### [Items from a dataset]
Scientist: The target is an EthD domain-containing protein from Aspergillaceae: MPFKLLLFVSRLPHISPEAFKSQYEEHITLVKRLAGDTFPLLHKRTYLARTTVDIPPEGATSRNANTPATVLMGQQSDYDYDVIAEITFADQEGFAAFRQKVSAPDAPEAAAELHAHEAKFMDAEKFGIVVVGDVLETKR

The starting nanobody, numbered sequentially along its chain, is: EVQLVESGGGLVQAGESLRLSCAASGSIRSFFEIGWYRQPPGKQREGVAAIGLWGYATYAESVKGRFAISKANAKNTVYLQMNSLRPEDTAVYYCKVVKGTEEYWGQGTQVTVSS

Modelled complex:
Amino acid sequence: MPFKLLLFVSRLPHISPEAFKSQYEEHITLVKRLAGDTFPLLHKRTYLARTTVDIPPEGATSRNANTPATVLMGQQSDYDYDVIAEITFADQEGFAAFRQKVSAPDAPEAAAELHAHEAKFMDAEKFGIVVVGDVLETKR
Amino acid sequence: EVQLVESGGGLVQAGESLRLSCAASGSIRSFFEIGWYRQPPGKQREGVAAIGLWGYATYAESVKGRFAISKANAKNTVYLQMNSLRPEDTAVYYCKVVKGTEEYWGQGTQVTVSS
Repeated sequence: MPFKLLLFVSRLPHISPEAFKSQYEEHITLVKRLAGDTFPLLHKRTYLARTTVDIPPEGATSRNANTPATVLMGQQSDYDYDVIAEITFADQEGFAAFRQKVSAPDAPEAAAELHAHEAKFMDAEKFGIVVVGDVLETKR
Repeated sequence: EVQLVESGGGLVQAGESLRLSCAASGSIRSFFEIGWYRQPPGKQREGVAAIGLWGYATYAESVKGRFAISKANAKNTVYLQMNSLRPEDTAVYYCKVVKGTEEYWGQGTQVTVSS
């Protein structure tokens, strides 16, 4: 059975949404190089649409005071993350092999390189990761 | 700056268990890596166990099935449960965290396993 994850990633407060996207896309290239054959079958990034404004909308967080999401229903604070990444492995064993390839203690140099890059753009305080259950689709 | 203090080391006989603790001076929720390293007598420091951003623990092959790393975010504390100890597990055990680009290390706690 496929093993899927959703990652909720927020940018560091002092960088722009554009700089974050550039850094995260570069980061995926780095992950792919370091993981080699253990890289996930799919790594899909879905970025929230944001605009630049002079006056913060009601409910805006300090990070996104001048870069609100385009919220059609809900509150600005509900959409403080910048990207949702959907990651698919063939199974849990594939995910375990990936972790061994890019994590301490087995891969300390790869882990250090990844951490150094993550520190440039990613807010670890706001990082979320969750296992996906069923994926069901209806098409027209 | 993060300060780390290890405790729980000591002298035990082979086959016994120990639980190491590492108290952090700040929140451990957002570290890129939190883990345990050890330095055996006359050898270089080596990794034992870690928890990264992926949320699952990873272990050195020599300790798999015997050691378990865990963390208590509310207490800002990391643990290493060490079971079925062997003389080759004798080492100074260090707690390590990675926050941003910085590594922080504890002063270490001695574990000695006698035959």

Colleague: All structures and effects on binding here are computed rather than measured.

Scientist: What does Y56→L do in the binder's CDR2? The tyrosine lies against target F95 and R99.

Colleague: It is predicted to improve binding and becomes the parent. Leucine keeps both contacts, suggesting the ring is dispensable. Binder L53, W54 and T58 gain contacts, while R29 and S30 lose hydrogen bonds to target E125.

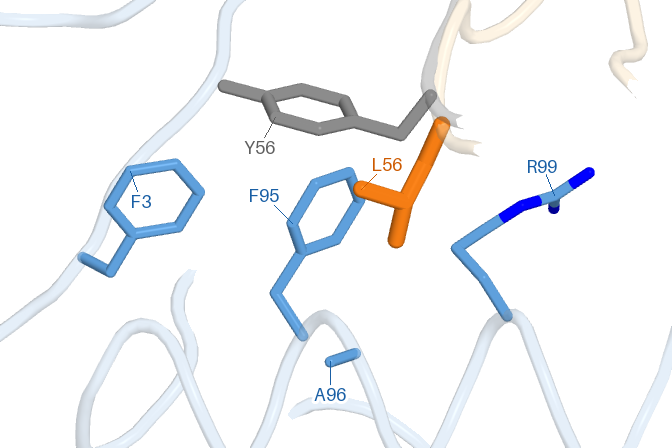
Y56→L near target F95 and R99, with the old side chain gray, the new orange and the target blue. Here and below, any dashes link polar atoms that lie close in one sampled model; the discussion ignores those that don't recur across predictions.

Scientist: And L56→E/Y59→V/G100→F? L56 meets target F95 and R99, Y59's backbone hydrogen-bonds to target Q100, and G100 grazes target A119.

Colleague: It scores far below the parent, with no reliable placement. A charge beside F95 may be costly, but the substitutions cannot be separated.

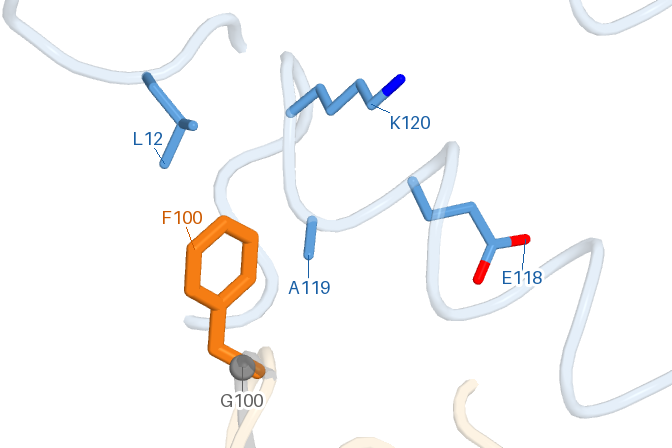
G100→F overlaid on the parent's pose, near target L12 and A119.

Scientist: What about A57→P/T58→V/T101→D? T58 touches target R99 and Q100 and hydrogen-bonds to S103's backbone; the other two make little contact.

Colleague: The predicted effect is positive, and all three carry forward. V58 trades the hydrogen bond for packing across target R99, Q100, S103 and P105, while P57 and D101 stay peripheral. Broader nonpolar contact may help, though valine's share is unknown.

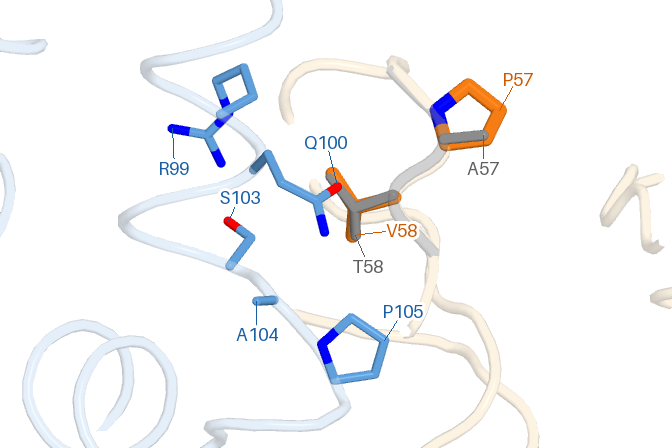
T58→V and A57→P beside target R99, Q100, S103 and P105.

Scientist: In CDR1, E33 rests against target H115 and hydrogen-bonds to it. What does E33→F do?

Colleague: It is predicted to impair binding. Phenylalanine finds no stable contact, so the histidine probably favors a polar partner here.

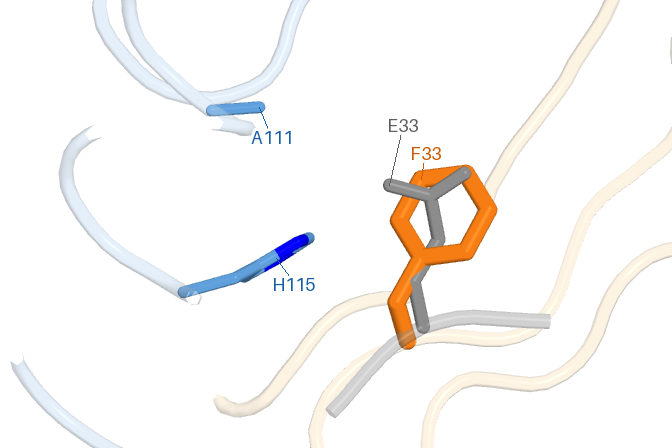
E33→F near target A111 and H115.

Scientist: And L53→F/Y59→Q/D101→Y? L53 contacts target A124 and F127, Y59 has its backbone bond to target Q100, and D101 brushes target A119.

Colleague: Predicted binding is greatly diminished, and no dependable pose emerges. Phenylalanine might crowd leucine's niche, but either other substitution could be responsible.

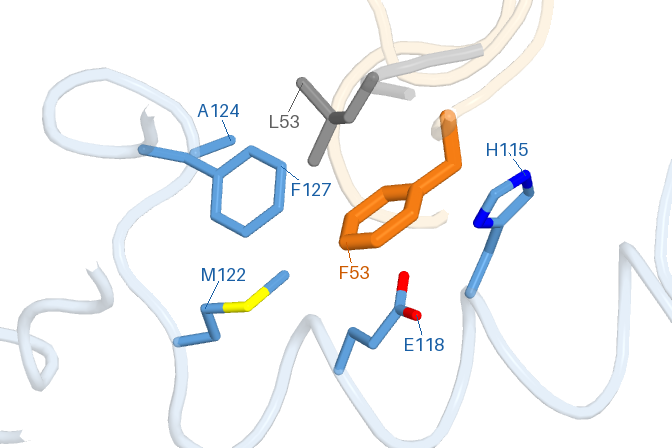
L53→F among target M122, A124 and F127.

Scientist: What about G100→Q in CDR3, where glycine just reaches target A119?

### [WORK INSTRUCTIONS]
Across the records above, return every line that contains the word "Repeated".

### [SOLVED EXERCISE]
Repeated sequence: MPFKLLLFVSRLPHISPEAFKSQYEEHITLVKRLAGDTFPLLHKRTYLARTTVDIPPEGATSRNANTPATVLMGQQSDYDYDVIAEITFADQEGFAAFRQKVSAPDAPEAAAELHAHEAKFMDAEKFGIVVVGDVLETKR
Repeated sequence: EVQLVESGGGLVQAGESLRLSCAASGSIRSFFEIGWYRQPPGKQREGVAAIGLWGYATYAESVKGRFAISKANAKNTVYLQMNSLRPEDTAVYYCKVVKGTEEYWGQGTQVTVSS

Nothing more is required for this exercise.